Inilah kondisi yang dialami keluarga dalam penerapan sistem sekularisme kapitalisme. Sistem ini rusak dan menghasilkan kerusakan pada manusia yang hidup di dalamnya.
Kondisi berbeda terjadi bila Islam diterapkan. Dalam Islam, ada negara sebagai raa’in atau pengurus. Sebagai raa’in, tugas negara adalah mengurusi segala urusan rakyatnya, termasuk menjaga fungsi dan peran keluarga.
Islam sendiri telah menempatkan setiap kedudukan anggota keluarga sesuai dengan peranan masing-masing. Dengan begitu, dalam keluarga akan terjadi saling bekerja sama. Setiap anggota keluarga juga akan memiliki rasa tanggung jawab dan menjalankannya sebaik mungkin.

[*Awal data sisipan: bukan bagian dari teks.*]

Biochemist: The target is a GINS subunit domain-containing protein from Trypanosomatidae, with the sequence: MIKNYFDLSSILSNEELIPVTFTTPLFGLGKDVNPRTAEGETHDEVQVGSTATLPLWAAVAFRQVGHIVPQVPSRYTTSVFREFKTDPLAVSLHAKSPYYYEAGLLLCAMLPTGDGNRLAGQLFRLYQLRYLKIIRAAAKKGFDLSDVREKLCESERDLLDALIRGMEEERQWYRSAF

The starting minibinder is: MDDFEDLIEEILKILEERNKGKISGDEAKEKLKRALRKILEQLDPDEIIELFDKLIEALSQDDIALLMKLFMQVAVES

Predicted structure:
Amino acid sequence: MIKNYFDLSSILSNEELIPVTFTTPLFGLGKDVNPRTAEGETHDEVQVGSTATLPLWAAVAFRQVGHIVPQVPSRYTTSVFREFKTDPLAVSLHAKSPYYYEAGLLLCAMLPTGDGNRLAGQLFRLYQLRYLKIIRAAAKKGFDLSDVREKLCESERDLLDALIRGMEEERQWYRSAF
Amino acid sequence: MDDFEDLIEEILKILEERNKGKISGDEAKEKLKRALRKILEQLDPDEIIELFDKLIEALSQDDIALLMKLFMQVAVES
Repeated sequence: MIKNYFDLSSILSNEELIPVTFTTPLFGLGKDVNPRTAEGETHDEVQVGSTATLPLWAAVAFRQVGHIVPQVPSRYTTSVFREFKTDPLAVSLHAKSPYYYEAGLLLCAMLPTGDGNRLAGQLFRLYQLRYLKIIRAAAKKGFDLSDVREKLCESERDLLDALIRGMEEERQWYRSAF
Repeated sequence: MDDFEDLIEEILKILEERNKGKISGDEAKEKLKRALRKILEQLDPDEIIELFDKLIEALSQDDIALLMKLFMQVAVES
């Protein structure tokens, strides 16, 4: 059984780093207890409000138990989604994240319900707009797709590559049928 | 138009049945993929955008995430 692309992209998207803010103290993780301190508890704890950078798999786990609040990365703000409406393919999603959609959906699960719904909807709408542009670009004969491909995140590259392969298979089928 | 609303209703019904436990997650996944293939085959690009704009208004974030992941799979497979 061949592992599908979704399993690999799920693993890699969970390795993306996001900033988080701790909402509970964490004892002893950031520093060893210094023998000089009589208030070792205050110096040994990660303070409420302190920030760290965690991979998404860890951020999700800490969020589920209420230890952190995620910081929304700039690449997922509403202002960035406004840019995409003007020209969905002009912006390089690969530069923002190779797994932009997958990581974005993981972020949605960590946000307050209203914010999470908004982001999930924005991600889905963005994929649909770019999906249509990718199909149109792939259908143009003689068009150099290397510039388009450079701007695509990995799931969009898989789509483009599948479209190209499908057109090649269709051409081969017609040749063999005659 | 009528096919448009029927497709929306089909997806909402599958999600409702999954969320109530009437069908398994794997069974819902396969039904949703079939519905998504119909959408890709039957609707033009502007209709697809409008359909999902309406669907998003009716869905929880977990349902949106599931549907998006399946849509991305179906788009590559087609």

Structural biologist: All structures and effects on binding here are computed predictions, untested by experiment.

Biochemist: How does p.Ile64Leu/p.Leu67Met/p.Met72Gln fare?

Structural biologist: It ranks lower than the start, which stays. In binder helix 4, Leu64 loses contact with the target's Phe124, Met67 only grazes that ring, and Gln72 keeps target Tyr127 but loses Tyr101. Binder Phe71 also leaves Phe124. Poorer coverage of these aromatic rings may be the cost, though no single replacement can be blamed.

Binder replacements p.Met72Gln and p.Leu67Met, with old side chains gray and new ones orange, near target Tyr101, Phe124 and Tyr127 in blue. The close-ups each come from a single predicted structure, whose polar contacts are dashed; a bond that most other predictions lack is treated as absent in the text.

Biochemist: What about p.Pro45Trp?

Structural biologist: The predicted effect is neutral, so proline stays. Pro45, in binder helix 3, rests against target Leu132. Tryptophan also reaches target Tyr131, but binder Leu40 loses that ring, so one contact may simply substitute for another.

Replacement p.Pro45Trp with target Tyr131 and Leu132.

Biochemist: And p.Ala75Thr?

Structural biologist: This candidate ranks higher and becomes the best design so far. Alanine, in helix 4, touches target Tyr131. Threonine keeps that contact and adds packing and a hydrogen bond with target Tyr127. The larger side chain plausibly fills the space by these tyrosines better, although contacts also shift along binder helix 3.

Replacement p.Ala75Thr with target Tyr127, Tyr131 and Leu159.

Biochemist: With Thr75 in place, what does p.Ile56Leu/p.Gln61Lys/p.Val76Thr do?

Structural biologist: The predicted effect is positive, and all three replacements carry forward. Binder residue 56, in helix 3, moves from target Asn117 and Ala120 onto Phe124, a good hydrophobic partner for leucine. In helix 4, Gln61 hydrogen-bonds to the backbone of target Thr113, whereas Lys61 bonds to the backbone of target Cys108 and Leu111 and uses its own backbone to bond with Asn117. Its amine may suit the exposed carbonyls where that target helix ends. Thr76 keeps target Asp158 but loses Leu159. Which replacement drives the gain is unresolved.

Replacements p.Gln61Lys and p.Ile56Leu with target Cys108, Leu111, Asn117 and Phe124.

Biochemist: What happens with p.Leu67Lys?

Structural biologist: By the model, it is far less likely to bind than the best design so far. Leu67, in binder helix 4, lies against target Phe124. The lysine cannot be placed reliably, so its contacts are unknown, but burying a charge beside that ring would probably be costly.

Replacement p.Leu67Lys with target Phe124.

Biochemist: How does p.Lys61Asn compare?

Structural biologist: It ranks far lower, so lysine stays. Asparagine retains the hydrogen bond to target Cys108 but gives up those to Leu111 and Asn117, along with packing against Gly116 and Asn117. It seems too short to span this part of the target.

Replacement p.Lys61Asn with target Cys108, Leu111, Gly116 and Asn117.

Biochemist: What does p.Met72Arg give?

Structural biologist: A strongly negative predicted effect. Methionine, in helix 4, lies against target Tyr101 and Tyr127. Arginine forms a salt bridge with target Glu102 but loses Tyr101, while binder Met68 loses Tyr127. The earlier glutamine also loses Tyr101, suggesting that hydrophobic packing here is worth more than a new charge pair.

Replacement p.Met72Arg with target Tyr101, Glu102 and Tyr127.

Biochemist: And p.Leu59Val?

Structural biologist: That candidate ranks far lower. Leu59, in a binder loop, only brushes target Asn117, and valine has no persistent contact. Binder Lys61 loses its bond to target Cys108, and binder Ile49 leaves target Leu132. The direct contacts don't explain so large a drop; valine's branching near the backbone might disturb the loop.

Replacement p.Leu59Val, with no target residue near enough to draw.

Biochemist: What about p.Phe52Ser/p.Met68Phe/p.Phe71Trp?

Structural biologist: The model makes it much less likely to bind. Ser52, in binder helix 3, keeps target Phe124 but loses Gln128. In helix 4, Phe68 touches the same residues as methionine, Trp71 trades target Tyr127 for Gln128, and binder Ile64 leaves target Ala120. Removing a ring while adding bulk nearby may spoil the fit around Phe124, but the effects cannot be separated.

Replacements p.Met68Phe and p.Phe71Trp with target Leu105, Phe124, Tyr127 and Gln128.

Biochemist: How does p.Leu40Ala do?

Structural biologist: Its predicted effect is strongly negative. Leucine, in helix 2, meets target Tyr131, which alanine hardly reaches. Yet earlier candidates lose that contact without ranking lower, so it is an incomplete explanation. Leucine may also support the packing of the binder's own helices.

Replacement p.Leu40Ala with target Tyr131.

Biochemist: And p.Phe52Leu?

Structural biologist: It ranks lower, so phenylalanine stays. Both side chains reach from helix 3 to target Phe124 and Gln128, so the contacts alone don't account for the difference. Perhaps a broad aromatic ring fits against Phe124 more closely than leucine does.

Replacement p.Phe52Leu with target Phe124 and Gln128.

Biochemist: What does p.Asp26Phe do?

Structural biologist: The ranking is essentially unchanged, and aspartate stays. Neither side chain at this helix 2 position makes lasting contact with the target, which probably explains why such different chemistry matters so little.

Islam mewajibkan para suami untuk mencari nafkah dalam memenuhi kebutuhan hidup keluarganya. Sementara itu, istri serta berperan sebagai pengelola rumah tangga dan pendidik utama bagi anak-anak.
Pelaksanaan peran tersebut dilandasi ketaatan pada perintah-Nya. Itu juga sebagai bentuk memperlakukan keluarga secara makruf sebagaimana tuntunan syariat. Hal inilah yang menciptakan kedekatan dan kehangatan dalam keluarga. Orang tua menyayangi anak-anaknya dan anak-anak pun patuh kepada orang tua. Semua dilakukan untuk mencari rida Allah semata.
Selain itu, Islam juga memiliki sistem pendidilkan yang berkualitas dan berasas akidah sehingga mampu menjaga hubungan keluarga tetap harmonis. Tidak ada pandangan terhadap hubungan keluarga dilihat dari kebermanfaatan secara materi. Satu sama lain saling mengingatkan pada kebaikan dan senantisa berusaha menjaga kerukunan keluarga.
Dengan negara yang menerapkan Islam kaffah, maka kehidupan keluarga akan berjalan dengan baik. Keluarga juga terjaga dari segala pengaruh ataupun pemikiran buruk yang merusak. Negara selalu berupaya agar maqashid syariat terwujud sehingga kebaikan dalam keluarga dan masyarakat seluruhnya juga akan tercipta.